→ PROMPT
Retype only what runs from the line with "The binding prediction for Phe77→Tyr" through the end of the entries, exactly and in full, but omit any picture you find.

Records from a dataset

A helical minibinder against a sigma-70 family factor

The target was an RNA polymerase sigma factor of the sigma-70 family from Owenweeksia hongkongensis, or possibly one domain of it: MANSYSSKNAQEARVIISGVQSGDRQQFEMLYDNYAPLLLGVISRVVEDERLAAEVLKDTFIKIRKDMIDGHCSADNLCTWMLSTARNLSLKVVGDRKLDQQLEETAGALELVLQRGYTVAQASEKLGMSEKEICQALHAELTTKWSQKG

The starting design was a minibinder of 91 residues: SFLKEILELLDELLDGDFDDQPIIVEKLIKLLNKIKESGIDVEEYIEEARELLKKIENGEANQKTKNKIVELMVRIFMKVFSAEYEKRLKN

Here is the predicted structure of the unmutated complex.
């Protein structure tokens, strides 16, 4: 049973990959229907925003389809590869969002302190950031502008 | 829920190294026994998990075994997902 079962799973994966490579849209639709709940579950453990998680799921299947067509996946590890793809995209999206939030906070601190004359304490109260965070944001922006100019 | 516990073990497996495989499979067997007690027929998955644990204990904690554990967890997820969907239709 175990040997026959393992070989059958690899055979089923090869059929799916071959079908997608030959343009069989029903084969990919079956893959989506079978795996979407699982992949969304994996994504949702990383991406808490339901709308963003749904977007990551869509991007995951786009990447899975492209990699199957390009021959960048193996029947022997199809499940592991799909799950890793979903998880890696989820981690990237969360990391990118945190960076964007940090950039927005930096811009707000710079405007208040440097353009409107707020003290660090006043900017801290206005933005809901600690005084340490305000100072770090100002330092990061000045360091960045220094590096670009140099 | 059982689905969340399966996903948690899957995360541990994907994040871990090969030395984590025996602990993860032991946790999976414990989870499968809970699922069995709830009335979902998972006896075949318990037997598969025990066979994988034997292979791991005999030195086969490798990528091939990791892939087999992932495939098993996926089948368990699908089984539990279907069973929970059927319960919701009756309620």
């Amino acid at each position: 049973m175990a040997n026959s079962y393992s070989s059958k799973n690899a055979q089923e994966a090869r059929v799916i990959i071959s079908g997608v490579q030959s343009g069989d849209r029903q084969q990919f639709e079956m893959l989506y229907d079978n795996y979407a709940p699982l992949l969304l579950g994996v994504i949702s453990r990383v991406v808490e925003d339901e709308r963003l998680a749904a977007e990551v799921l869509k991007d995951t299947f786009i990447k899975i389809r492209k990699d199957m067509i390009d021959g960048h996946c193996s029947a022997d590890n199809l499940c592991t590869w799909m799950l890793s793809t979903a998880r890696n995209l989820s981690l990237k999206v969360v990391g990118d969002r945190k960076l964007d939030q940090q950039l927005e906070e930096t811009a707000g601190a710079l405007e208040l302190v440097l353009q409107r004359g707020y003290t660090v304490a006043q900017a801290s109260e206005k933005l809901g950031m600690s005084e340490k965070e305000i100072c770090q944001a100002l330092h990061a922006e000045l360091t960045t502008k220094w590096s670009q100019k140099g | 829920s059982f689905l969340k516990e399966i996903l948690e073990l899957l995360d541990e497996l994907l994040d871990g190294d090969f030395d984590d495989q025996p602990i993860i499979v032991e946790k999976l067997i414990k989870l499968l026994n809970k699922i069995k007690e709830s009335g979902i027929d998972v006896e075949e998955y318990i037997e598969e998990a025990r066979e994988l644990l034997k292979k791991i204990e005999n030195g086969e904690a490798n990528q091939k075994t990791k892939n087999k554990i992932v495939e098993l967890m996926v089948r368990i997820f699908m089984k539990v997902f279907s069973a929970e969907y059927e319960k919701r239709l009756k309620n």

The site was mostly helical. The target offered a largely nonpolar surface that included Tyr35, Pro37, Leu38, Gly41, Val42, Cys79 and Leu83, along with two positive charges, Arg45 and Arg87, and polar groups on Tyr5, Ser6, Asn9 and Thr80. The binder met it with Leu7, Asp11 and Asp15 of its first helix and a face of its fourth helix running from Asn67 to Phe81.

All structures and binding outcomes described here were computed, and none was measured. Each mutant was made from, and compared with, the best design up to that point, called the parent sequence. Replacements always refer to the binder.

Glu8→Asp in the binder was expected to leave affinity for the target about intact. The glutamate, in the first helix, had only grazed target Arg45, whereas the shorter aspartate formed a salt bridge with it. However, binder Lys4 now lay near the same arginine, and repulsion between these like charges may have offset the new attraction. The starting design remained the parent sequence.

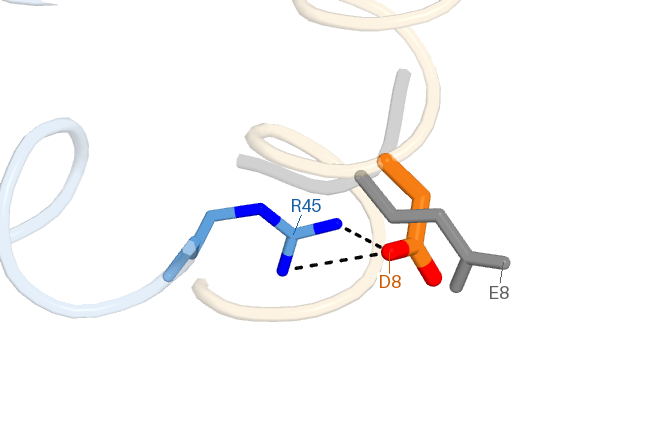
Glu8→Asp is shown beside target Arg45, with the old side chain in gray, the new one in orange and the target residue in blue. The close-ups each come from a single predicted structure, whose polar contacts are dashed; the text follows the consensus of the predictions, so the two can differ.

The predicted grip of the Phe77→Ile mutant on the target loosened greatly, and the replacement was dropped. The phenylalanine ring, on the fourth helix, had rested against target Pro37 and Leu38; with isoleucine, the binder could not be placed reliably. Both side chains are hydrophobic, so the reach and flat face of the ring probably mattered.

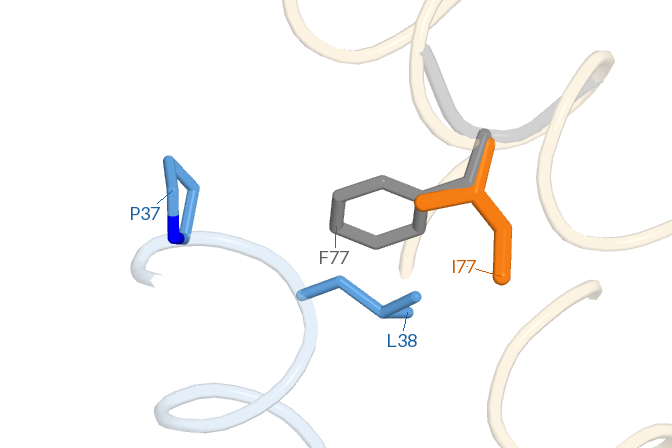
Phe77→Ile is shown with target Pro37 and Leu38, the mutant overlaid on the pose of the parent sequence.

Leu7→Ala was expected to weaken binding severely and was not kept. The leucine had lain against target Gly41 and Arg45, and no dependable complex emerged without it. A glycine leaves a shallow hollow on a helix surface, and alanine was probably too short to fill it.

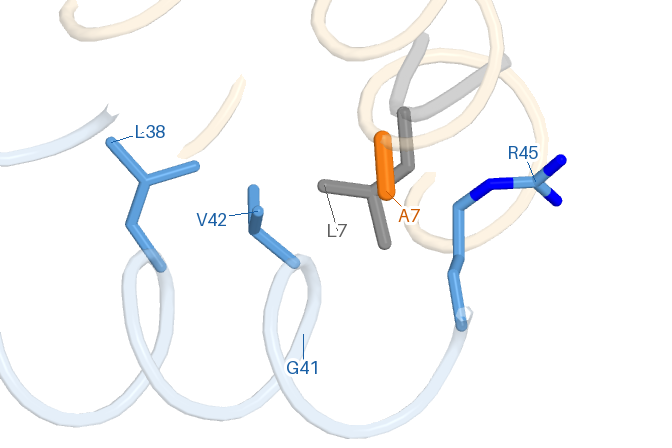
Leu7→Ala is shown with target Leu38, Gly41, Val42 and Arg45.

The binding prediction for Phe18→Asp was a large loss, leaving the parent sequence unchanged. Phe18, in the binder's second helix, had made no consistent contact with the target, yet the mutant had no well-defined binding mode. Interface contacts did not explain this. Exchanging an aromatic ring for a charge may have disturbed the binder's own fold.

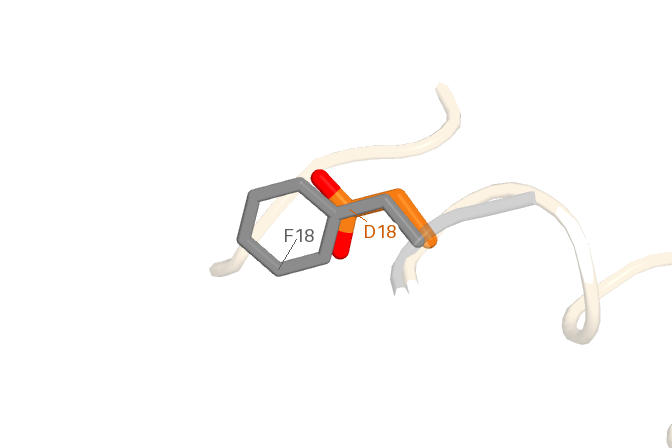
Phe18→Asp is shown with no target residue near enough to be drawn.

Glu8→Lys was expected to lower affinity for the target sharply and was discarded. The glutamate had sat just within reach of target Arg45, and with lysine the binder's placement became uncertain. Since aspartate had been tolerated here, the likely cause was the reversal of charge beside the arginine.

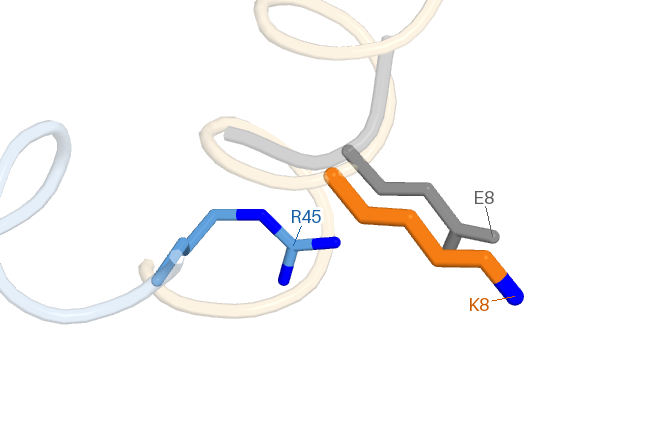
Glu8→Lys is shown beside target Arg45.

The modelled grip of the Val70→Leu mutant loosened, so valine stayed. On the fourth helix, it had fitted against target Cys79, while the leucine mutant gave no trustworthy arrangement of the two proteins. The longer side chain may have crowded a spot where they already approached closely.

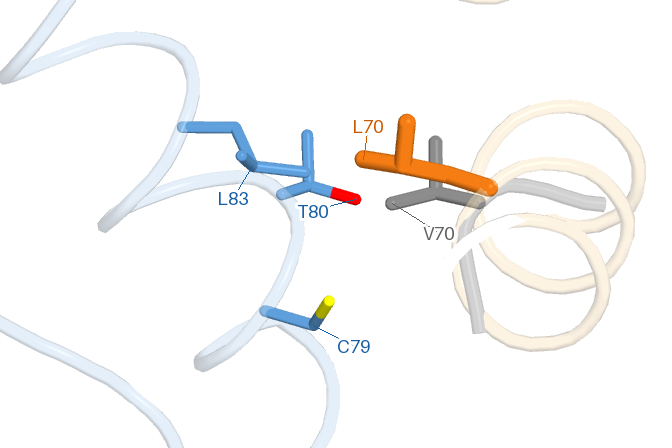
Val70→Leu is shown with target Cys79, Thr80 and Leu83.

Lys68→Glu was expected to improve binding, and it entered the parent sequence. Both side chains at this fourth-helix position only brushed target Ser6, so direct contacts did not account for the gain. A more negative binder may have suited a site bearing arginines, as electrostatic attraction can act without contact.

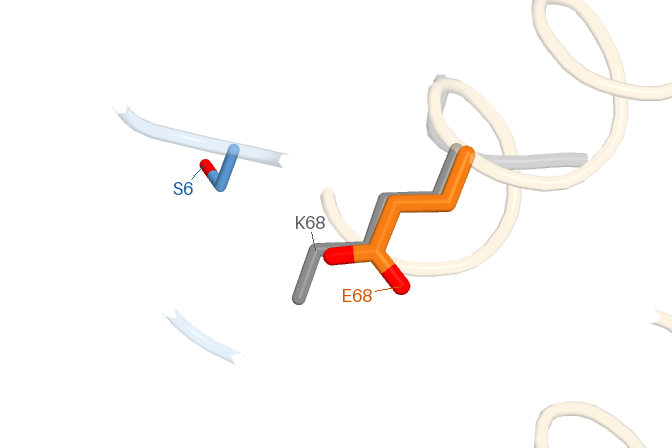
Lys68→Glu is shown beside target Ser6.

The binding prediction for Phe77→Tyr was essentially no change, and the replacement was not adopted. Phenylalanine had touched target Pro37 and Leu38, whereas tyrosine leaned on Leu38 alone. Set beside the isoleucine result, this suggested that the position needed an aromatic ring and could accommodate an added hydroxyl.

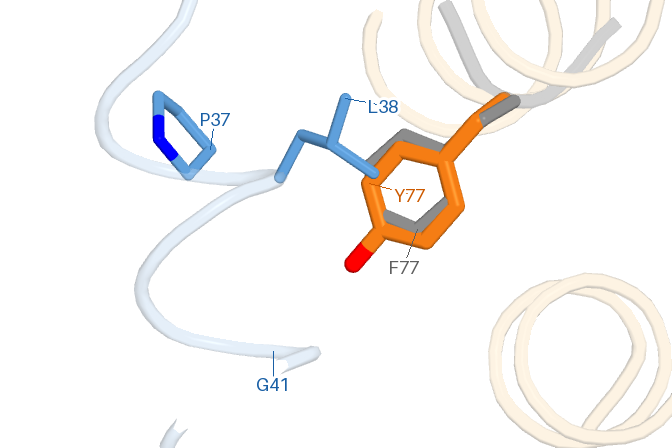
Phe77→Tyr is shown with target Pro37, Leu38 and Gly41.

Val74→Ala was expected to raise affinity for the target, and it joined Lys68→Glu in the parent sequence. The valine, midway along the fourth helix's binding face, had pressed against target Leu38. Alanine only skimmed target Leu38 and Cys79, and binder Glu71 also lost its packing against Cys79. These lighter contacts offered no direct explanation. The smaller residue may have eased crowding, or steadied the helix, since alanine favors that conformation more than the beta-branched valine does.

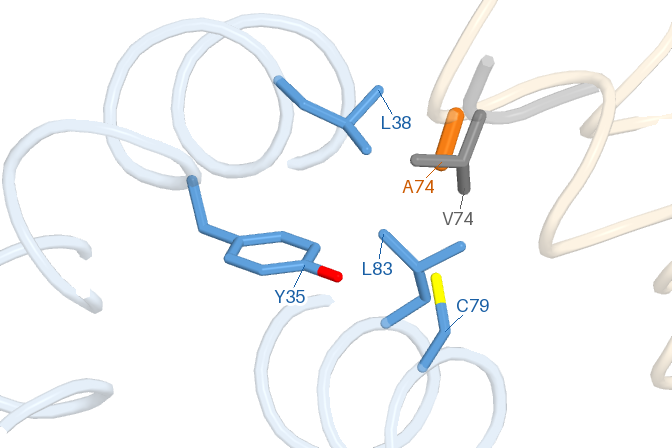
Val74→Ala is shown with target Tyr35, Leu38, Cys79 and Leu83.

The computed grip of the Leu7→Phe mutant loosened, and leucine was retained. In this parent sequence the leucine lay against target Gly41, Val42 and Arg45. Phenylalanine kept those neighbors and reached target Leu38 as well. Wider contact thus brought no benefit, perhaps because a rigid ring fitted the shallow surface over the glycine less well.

→ ANSWER SPACE
The binding prediction for Phe77→Tyr was essentially no change, and the replacement was not adopted. Phenylalanine had touched target Pro37 and Leu38, whereas tyrosine leaned on Leu38 alone. Set beside the isoleucine result, this suggested that the position needed an aromatic ring and could accommodate an added hydroxyl.

Phe77→Tyr is shown with target Pro37, Leu38 and Gly41.

Val74→Ala was expected to raise affinity for the target, and it joined Lys68→Glu in the parent sequence. The valine, midway along the fourth helix's binding face, had pressed against target Leu38. Alanine only skimmed target Leu38 and Cys79, and binder Glu71 also lost its packing against Cys79. These lighter contacts offered no direct explanation. The smaller residue may have eased crowding, or steadied the helix, since alanine favors that conformation more than the beta-branched valine does.

Val74→Ala is shown with target Tyr35, Leu38, Cys79 and Leu83.

The computed grip of the Leu7→Phe mutant loosened, and leucine was retained. In this parent sequence the leucine lay against target Gly41, Val42 and Arg45. Phenylalanine kept those neighbors and reached target Leu38 as well. Wider contact thus brought no benefit, perhaps because a rigid ring fitted the shallow surface over the glycine less well.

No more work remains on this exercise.